The last section was an oversimplification. Grim Dawn has “challenge layers” that affect affix combo chances, making rare affixes generally more likely. These are areas with mutators, like roguelike dungeons and SR, or East Marsh. These challenge layers have their own modifiers, defined in records/game/challengelayers/. So we need to consider where Moosi’s Pauldrons are dropping. If we kill Moosi inside the Steps of Torment roguelike dungeon, the chances of rare/rare affix combo increases to 0.63%.

However, the best way to farm nemesis items these days seems to be SR runs, and it turns out that Moosi’s Pauldron’s dropped from a Boss Chest in an Endless Dungeon treasure room have exactly the same 0.52% rare/rare chance as when Moosi himself drops them in a normal zone (no mutators). So we’ll use that chance for our calculations here.

Affix Tables

Once we’ve gotten lucky enough to roll that 0.52% chance, we still have to narrow it down to a the specific affixes we’re looking for. To do that, we need to know which affix table to roll on. The loot table will have one or more rarePrefixTable and rareSuffixTable entries, each of which has both a weight and a min and max level. I assume that, if Moosilauke’s level is not between the min and max level for a table, the chance of rolling on that table is 0. So we filter those out, then generate a chance for each table equal to its weight divided by the sum of the weights for all max level tables.

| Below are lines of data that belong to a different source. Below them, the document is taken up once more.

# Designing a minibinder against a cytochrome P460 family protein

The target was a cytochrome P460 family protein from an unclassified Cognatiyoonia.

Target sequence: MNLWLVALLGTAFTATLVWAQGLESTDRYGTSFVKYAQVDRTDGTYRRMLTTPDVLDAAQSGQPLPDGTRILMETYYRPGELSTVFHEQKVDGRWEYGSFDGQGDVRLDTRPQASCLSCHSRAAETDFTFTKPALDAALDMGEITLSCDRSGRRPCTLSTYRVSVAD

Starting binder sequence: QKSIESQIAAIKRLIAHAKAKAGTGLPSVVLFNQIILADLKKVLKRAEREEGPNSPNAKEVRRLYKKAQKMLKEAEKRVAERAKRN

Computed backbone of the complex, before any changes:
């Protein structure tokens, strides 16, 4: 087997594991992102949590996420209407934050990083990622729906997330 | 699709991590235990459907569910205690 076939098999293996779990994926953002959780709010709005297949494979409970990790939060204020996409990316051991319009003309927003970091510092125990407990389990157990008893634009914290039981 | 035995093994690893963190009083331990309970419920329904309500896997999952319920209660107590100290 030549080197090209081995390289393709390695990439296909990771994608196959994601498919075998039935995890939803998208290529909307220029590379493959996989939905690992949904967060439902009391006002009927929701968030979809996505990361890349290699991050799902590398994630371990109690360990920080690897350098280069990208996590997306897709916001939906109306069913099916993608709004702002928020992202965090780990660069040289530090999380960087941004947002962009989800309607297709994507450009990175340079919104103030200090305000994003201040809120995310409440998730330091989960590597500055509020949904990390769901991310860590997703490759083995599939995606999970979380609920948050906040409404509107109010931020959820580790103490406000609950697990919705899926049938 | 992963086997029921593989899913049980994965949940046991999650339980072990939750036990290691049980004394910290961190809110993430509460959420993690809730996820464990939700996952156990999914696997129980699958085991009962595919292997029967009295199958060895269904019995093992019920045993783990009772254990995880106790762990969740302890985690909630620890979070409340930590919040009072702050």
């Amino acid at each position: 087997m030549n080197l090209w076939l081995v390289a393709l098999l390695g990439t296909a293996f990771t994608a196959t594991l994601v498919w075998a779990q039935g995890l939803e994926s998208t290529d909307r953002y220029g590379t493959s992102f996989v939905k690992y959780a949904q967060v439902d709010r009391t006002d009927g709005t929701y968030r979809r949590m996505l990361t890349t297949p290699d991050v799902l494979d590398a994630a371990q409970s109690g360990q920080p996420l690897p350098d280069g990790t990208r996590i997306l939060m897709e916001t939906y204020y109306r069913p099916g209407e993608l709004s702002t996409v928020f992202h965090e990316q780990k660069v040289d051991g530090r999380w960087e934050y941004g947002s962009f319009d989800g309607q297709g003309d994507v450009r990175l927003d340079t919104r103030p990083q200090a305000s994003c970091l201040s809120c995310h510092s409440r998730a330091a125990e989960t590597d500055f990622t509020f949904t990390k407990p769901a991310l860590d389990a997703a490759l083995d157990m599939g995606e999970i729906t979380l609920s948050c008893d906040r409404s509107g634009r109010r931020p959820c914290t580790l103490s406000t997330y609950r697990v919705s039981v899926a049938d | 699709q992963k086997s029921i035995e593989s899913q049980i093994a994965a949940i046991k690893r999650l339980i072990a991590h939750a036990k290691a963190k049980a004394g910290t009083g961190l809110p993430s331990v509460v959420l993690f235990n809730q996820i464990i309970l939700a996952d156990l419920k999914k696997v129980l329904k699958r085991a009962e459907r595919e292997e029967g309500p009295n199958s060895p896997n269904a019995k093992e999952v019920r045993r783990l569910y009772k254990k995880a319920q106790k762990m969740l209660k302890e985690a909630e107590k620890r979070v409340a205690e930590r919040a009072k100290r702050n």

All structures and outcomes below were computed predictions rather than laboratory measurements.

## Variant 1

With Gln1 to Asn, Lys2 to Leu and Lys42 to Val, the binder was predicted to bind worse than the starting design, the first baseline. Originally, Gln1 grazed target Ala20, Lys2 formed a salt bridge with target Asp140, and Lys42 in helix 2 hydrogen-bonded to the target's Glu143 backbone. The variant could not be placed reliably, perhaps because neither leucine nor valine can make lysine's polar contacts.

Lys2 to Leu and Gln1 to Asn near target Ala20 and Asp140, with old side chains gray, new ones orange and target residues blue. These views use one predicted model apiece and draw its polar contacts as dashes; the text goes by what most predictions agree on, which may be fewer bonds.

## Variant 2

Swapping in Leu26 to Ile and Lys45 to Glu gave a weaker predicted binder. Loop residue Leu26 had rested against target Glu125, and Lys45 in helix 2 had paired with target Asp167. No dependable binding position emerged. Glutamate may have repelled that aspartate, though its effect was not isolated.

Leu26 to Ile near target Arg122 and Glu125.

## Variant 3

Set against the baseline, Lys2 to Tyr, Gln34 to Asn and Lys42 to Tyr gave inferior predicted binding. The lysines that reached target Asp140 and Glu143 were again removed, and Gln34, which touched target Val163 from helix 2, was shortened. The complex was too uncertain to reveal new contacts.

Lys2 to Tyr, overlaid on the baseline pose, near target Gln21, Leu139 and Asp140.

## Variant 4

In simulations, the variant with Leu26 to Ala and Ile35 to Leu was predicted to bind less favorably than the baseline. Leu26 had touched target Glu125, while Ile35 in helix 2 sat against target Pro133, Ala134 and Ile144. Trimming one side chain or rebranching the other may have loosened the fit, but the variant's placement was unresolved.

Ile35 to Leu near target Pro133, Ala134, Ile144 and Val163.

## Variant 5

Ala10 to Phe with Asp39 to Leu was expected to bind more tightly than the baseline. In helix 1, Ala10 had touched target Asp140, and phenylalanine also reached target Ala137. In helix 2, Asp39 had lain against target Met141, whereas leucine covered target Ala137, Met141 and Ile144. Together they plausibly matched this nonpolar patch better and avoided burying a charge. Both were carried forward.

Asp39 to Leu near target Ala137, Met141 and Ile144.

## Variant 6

For the Moosilauke’s shoulders loot table, for example, there are two rare prefix tables and three rare suffix tables. However, for both prefix and suffix only a single table has a max level greater than 70, so we are always going to be rolling on that table. If we were rolling for a level 70 Moosilauke, we’d have some non-zero chance to roll from each of more than one table. But we can, again, ignore that complexity by assuming max level.

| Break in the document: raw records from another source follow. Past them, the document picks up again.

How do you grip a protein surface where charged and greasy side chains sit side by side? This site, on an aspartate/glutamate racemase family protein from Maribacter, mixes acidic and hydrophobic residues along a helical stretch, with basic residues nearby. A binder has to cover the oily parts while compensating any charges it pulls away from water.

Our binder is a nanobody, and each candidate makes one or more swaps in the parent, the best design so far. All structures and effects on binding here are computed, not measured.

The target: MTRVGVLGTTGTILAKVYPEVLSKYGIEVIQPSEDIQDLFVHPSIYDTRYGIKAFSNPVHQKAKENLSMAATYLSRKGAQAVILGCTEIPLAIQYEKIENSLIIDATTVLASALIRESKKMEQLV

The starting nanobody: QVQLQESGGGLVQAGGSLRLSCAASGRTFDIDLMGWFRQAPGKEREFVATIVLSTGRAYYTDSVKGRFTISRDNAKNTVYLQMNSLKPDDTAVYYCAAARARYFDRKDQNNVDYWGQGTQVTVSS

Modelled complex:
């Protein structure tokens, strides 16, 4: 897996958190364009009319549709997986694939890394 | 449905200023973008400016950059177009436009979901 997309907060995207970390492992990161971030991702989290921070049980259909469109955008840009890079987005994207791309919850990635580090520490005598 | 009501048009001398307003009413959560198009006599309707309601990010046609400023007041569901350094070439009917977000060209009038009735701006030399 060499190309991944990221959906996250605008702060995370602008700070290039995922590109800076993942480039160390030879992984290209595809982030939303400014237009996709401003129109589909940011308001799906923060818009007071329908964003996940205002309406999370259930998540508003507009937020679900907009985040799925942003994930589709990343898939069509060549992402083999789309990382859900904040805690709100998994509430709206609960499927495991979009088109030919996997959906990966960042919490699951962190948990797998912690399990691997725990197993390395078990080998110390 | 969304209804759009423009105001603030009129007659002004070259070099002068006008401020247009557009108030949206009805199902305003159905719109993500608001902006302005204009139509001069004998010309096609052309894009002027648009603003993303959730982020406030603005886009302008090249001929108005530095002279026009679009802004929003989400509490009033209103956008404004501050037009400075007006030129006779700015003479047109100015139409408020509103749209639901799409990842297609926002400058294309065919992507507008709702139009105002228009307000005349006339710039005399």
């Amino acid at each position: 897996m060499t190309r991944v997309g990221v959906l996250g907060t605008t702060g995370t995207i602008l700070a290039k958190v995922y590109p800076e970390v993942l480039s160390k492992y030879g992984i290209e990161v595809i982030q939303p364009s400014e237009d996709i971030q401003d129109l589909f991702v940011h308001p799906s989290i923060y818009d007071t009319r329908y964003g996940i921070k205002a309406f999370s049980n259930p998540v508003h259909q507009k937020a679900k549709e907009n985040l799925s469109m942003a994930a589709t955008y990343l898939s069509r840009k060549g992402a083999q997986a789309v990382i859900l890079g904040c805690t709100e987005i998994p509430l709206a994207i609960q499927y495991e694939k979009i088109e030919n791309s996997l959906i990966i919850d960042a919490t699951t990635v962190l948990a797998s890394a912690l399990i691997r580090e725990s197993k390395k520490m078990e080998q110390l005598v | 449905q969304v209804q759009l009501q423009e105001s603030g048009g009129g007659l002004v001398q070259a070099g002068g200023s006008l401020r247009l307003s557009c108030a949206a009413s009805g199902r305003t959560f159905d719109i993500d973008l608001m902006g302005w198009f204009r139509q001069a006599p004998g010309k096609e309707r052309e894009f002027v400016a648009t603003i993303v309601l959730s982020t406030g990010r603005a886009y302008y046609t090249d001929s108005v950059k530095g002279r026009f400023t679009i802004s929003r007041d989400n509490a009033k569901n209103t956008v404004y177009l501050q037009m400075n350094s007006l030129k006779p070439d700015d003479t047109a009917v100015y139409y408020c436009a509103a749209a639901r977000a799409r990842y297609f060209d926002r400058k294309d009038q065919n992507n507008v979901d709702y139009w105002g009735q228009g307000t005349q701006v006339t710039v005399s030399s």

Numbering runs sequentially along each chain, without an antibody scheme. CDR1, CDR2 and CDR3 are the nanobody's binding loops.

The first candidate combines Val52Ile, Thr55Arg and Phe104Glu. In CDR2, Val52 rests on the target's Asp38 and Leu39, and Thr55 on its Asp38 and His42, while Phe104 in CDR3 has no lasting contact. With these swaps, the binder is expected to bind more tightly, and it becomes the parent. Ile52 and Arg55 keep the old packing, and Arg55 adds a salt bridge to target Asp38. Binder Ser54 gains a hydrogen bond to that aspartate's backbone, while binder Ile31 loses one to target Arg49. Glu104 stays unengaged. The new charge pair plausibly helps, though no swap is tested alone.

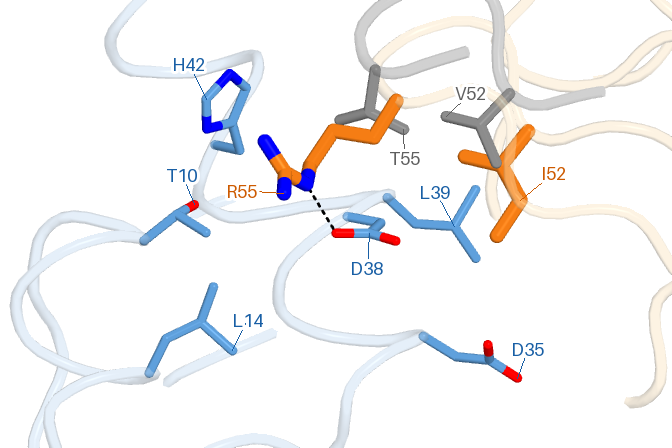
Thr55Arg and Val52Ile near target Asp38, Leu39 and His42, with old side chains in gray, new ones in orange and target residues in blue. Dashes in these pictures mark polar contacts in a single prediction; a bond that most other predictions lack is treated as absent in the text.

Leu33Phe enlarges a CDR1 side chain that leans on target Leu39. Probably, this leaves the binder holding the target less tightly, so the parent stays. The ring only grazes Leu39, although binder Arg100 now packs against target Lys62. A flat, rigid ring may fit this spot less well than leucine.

So we are rolling once on both of the following two tables:

records/items/lootaffixes/prefix/prefixtables/prefixb02_armor_all.dbr
records/items/lootaffixes/suffix/suffixtables/suffixb02_armor_all.dbr

These tables are pretty simple. They’re just lists of “randomizers”, which just means a specific affix, again with a level range and a weight. So we perform the same procedure: filter out all randomizers with a level range that doesn’t include our max level item, then divide the weight for an individual randomzier with the sum of the weights of all max level randomizers. That gives us the probability that we roll a specific affix, given that we are already rolling on this specific affix table.

If you’re following along in the game files, the tricky part here is that each “randomizer” is a reference to another game file, and you have to follow that reference that then resolve the text tag or look at the bonuses it gives in order to figure out which affix is which. This is annoying to do manually, so I automated the process for myself.

The rare prefix table used by Moosi’s shoulders has 25 different outcomes. They aren’t equally likely – chances for a given affix range from 2.2% to 4.5%. Thunderstruck in particular has a 3.8% chance, if we’re rolling on this table. On the suffix table, of Squalls is less likely, because there are 35 different suffixes we might roll – it’s only a 2.8% chance.

Drop Chance

Now we have everything that we need to compute the probability of getting a Thunderstruck Moosilauke’s Pauldrons of Squalls. Let 2R be the chance of getting two rare affixes, T is the probability of Thunderstruck on table prefixb02_armor_all, and S is the probability of of Squalls on table suffixb02_armor_all. These rolls are all independent – we roll affix combo first, then we roll to determine which affix table to roll on (for each of prefix and suffix), then we roll within the affix table to determine the specific affix. In our case, we can just ignore the affix table chance, because there’s only one prefix table and one suffix table. So the probability of a Thunderstruck Moosilauke’s Pauldron’s of Squalls (given a max level drop from SR on Ultimate) is just

p(2R & T & S) = p(2R)p(T)p(S) = 0.0052 * 0.038 * 0.028 = 0.0000056

That’s 0.00056%, or about 1 in 200,000.

Bonus Calculation

It’s hard to know how to interpret numbers like these. A useful calculation is the probability that you will have seen at least one event e in n trials.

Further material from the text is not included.